If we run this same test with the base.en model instead of the medium.en:

model = whisper.load_model("base.en", device="cuda")
beam_size=5
best_of=5
temperature=(0.0, 0.2, 0.4, 0.6, 0.8, 1.0)

decode_options = dict(language="en", best_of=best_of, beam_size=beam_size, temperature=temperature)
transcribe_options = dict(task="transcribe", **decode_options)

transcription = model.transcribe("kittens_30secs.mp3", **transcribe_options)
print(transcription["text"])

''

For the base model, the probability for the non speech token was 0.641, which hit the threshold, leading the model to correctly output no speech for the audio.

If we run the same experiment for more of the models, we can see how they handle the non-speech differently.

Modelno\_speech probabilityPredicted text
base.en 0.64' '
small.en0.467' you'
medium.en0.53'few weeks ago'
large0.5'Last couple days I almost lost it. I am excited for the day cuz I am Bye!'

It doesn't correlate perfectly with size, but we can see that the larger models may need a higher no silence threshold for audio known to contain periods of background noise and no speech. This could also be solved by using a voice activity detection algorithm in parallel with Whisper, and only running Whisper on segments believed to contain speech.

The other thing noticeable in those results is how the larger models are also more "wordy" under uncertainty, with the large model outputting two random sentences. This points to the high capacity for the large models to memorize some of the lower quality supervision. The authors try to counter the effects of the weak supervision by providing a lot of it, over 600k hours, but its clear that some of the noise in the truth quality ends up stored in the weights of the larger models.

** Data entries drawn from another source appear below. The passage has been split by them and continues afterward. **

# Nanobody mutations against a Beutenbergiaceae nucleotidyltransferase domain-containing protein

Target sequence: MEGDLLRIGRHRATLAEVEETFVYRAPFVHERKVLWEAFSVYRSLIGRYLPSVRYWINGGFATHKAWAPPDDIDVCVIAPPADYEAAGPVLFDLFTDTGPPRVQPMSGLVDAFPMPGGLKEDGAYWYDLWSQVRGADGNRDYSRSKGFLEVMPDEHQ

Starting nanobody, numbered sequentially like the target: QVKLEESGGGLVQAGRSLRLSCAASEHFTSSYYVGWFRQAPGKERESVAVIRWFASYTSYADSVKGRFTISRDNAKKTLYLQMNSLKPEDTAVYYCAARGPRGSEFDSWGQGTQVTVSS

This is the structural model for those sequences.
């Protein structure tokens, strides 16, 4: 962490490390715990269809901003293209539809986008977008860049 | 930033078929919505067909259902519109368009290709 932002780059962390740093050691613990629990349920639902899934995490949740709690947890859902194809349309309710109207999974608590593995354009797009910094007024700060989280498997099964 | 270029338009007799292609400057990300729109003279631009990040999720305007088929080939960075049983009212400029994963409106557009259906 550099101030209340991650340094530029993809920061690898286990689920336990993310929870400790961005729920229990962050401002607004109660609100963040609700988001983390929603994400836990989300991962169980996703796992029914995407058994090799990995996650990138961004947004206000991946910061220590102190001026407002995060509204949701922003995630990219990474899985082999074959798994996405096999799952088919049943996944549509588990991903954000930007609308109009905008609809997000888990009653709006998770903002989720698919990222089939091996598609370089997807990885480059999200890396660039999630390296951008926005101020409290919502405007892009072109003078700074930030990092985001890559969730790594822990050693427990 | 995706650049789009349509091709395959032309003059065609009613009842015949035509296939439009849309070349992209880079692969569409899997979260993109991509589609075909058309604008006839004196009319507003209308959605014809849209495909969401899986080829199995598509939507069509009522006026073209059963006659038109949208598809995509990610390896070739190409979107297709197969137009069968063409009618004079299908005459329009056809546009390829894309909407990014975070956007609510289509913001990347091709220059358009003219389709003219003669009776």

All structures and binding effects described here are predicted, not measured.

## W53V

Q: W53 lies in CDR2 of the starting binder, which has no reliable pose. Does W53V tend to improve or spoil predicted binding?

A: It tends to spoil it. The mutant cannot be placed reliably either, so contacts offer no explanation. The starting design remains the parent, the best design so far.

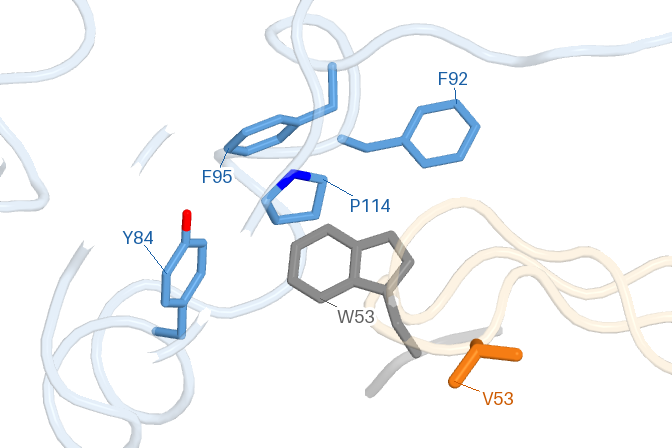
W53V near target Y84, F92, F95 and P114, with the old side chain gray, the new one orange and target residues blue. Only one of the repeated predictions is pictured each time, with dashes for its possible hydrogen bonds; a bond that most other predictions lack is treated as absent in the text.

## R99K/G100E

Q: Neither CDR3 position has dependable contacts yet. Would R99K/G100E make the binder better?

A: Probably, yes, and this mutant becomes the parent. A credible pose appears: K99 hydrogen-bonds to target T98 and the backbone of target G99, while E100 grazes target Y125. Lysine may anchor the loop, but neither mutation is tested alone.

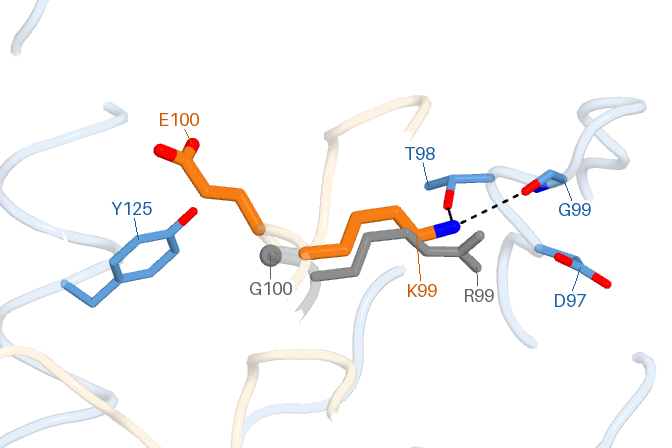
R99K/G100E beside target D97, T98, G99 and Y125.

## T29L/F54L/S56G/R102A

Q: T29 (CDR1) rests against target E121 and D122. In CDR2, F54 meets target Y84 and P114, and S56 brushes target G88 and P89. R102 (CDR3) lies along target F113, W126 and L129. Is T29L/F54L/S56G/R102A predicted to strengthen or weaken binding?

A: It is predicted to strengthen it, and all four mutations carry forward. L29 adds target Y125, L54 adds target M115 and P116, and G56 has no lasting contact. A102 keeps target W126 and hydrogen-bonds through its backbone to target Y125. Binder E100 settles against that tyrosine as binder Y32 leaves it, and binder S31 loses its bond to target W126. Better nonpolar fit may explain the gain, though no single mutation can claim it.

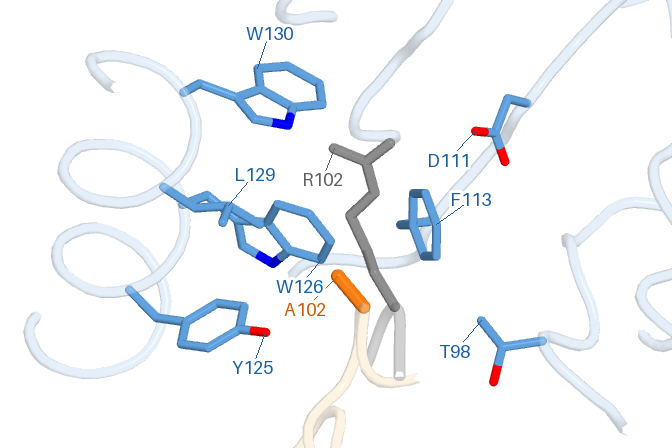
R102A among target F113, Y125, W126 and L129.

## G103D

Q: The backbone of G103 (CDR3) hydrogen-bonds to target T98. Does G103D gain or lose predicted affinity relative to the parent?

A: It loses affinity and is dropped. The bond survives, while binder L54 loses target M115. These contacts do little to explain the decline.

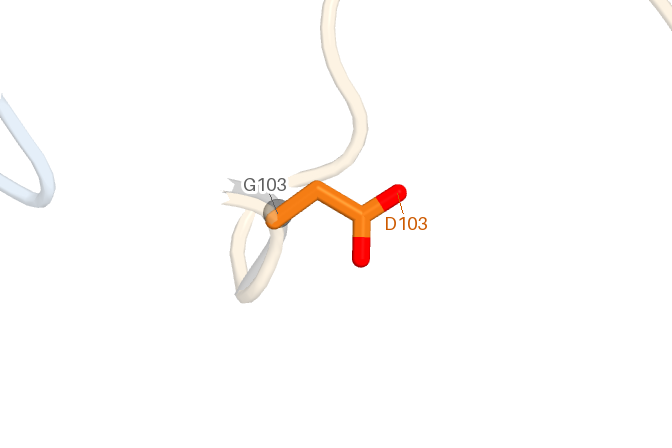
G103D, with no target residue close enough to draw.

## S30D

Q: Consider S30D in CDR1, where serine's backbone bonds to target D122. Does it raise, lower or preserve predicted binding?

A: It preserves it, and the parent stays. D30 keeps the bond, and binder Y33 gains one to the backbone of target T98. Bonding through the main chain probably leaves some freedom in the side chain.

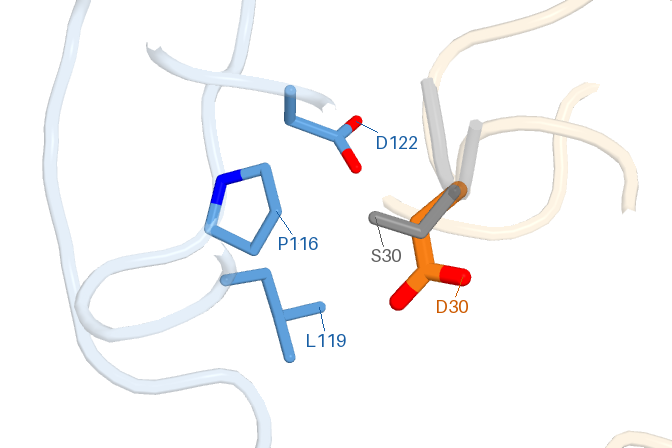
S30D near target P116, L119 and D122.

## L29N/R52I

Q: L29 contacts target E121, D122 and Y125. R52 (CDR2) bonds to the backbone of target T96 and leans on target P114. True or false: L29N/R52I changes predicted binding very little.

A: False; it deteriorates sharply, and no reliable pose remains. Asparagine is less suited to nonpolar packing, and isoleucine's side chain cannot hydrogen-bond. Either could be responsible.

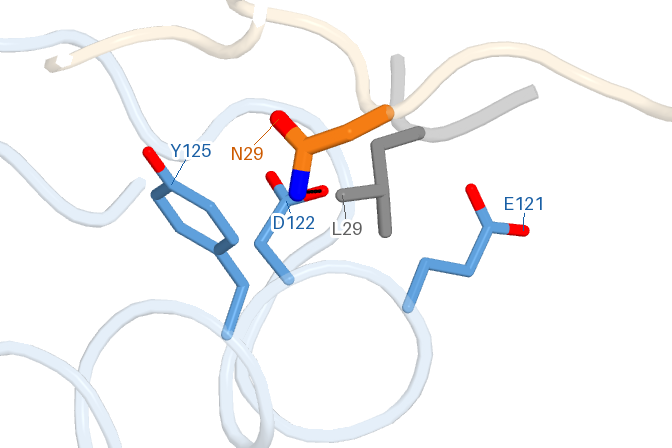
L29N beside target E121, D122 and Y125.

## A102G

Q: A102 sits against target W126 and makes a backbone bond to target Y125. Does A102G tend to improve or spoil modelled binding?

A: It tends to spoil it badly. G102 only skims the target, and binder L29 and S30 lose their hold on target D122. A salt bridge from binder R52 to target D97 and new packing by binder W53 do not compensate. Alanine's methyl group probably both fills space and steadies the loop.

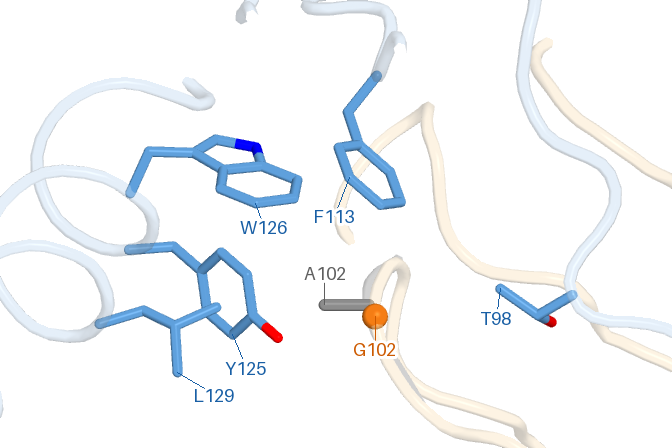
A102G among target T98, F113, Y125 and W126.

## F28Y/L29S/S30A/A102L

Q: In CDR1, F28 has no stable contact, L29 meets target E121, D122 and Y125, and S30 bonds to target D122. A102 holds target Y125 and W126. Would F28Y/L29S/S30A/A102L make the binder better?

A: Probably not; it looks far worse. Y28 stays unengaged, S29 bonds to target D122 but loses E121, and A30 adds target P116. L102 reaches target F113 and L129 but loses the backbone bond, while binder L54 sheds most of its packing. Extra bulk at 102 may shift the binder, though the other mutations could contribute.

Finally, this file is also a good example to see the scenario that the compression ratio is designed to prevent. If we look at results on this non-speech file with only running beam search decoding:

beam_size=5
best_of=None
temperature=0.0

decode_options = dict(language="en", best_of=best_of, beam_size=beam_size, temperature=temperature)
transcribe_options = dict(task="transcribe", **decode_options)

transcription = model.transcribe("kittens_30secs.mp3", **transcribe_options)
print(transcription["text"])

"I'm not going to lie, I'm not going to lie, I'm not going to lie."

The compression ratio for that prediction string is actually only 1.91, which is less than their threshold of 2.4. It's worth noting that if you don't use their full decoding scheme and start encountering a lot of repetitious predictions in audio that the model is uncertain about, you might want to drop the compression ratio threshold a little lower.

Hopefully this blog helped you explore the many options in the Whisper repo and find a configuration that works best for your tasks!